*The input*
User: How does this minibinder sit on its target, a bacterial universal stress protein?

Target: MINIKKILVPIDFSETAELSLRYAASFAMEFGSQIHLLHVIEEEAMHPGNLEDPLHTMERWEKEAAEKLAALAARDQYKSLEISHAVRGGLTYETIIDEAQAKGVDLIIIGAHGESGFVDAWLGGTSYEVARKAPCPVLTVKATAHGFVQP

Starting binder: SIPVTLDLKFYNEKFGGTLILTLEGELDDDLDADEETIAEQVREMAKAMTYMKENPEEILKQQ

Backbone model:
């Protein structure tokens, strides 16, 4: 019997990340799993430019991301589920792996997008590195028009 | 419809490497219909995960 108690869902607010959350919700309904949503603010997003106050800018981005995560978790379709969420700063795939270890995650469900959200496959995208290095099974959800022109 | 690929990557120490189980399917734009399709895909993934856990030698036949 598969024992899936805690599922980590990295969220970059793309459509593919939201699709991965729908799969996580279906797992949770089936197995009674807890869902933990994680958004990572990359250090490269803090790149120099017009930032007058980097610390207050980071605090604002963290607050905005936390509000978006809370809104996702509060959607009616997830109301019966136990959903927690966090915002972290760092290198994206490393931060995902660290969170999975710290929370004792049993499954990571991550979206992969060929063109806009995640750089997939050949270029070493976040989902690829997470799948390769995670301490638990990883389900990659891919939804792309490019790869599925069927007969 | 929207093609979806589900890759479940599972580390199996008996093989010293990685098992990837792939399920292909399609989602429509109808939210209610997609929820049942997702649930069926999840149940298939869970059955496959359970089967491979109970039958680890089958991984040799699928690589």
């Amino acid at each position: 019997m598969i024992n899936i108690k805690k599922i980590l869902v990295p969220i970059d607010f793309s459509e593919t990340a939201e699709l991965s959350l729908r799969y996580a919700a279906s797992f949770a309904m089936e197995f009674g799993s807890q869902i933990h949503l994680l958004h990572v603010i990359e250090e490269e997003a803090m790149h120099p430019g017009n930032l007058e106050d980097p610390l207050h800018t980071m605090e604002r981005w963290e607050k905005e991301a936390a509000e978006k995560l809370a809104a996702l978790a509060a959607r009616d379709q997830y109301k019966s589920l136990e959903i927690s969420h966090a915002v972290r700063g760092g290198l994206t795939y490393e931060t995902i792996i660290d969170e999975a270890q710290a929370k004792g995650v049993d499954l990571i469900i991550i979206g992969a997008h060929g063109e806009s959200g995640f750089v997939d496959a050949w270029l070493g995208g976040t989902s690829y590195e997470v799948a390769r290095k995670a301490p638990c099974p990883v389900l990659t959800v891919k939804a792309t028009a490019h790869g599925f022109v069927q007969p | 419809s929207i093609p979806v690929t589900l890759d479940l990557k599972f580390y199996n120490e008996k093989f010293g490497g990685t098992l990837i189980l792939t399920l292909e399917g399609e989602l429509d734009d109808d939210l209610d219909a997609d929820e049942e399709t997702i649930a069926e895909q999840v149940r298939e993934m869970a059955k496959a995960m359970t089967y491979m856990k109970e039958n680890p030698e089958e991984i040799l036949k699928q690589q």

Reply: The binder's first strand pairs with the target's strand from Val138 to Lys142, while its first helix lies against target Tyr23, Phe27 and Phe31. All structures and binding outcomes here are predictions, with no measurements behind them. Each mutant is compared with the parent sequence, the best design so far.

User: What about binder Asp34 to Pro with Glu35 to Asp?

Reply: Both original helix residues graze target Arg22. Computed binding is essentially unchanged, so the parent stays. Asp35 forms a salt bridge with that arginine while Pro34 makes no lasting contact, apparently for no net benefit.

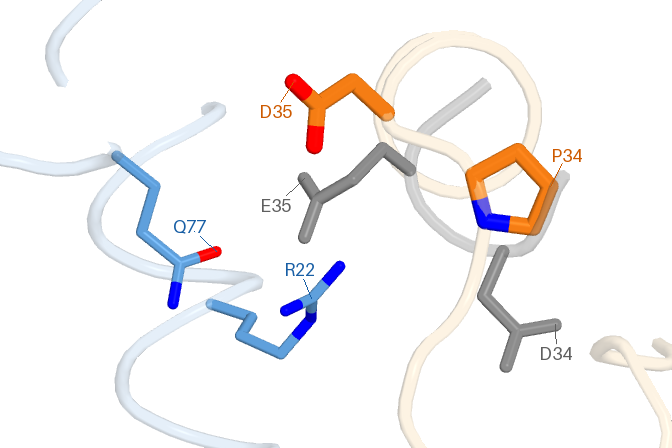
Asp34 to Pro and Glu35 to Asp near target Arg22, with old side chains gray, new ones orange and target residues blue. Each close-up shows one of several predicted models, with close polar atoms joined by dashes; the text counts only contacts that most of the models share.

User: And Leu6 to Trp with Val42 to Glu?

*Required work*
When you write out the material again, keep every word exact and omit the pictures.

*Written answer*
User: How does this minibinder sit on its target, a bacterial universal stress protein?

Target: MINIKKILVPIDFSETAELSLRYAASFAMEFGSQIHLLHVIEEEAMHPGNLEDPLHTMERWEKEAAEKLAALAARDQYKSLEISHAVRGGLTYETIIDEAQAKGVDLIIIGAHGESGFVDAWLGGTSYEVARKAPCPVLTVKATAHGFVQP

Starting binder: SIPVTLDLKFYNEKFGGTLILTLEGELDDDLDADEETIAEQVREMAKAMTYMKENPEEILKQQ

Backbone model:
């Protein structure tokens, strides 16, 4: 019997990340799993430019991301589920792996997008590195028009 | 419809490497219909995960 108690869902607010959350919700309904949503603010997003106050800018981005995560978790379709969420700063795939270890995650469900959200496959995208290095099974959800022109 | 690929990557120490189980399917734009399709895909993934856990030698036949 598969024992899936805690599922980590990295969220970059793309459509593919939201699709991965729908799969996580279906797992949770089936197995009674807890869902933990994680958004990572990359250090490269803090790149120099017009930032007058980097610390207050980071605090604002963290607050905005936390509000978006809370809104996702509060959607009616997830109301019966136990959903927690966090915002972290760092290198994206490393931060995902660290969170999975710290929370004792049993499954990571991550979206992969060929063109806009995640750089997939050949270029070493976040989902690829997470799948390769995670301490638990990883389900990659891919939804792309490019790869599925069927007969 | 929207093609979806589900890759479940599972580390199996008996093989010293990685098992990837792939399920292909399609989602429509109808939210209610997609929820049942997702649930069926999840149940298939869970059955496959359970089967491979109970039958680890089958991984040799699928690589």
């Amino acid at each position: 019997m598969i024992n899936i108690k805690k599922i980590l869902v990295p969220i970059d607010f793309s459509e593919t990340a939201e699709l991965s959350l729908r799969y996580a919700a279906s797992f949770a309904m089936e197995f009674g799993s807890q869902i933990h949503l994680l958004h990572v603010i990359e250090e490269e997003a803090m790149h120099p430019g017009n930032l007058e106050d980097p610390l207050h800018t980071m605090e604002r981005w963290e607050k905005e991301a936390a509000e978006k995560l809370a809104a996702l978790a509060a959607r009616d379709q997830y109301k019966s589920l136990e959903i927690s969420h966090a915002v972290r700063g760092g290198l994206t795939y490393e931060t995902i792996i660290d969170e999975a270890q710290a929370k004792g995650v049993d499954l990571i469900i991550i979206g992969a997008h060929g063109e806009s959200g995640f750089v997939d496959a050949w270029l070493g995208g976040t989902s690829y590195e997470v799948a390769r290095k995670a301490p638990c099974p990883v389900l990659t959800v891919k939804a792309t028009a490019h790869g599925f022109v069927q007969p | 419809s929207i093609p979806v690929t589900l890759d479940l990557k599972f580390y199996n120490e008996k093989f010293g490497g990685t098992l990837i189980l792939t399920l292909e399917g399609e989602l429509d734009d109808d939210l209610d219909a997609d929820e049942e399709t997702i649930a069926e895909q999840v149940r298939e993934m869970a059955k496959a995960m359970t089967y491979m856990k109970e039958n680890p030698e089958e991984i040799l036949k699928q690589q």

Reply: The binder's first strand pairs with the target's strand from Val138 to Lys142, while its first helix lies against target Tyr23, Phe27 and Phe31. All structures and binding outcomes here are predictions, with no measurements behind them. Each mutant is compared with the parent sequence, the best design so far.

User: What about binder Asp34 to Pro with Glu35 to Asp?

Reply: Both original helix residues graze target Arg22. Computed binding is essentially unchanged, so the parent stays. Asp35 forms a salt bridge with that arginine while Pro34 makes no lasting contact, apparently for no net benefit.

Asp34 to Pro and Glu35 to Asp near target Arg22, with old side chains gray, new ones orange and target residues blue. Each close-up shows one of several predicted models, with close polar atoms joined by dashes; the text counts only contacts that most of the models share.

User: And Leu6 to Trp with Val42 to Glu?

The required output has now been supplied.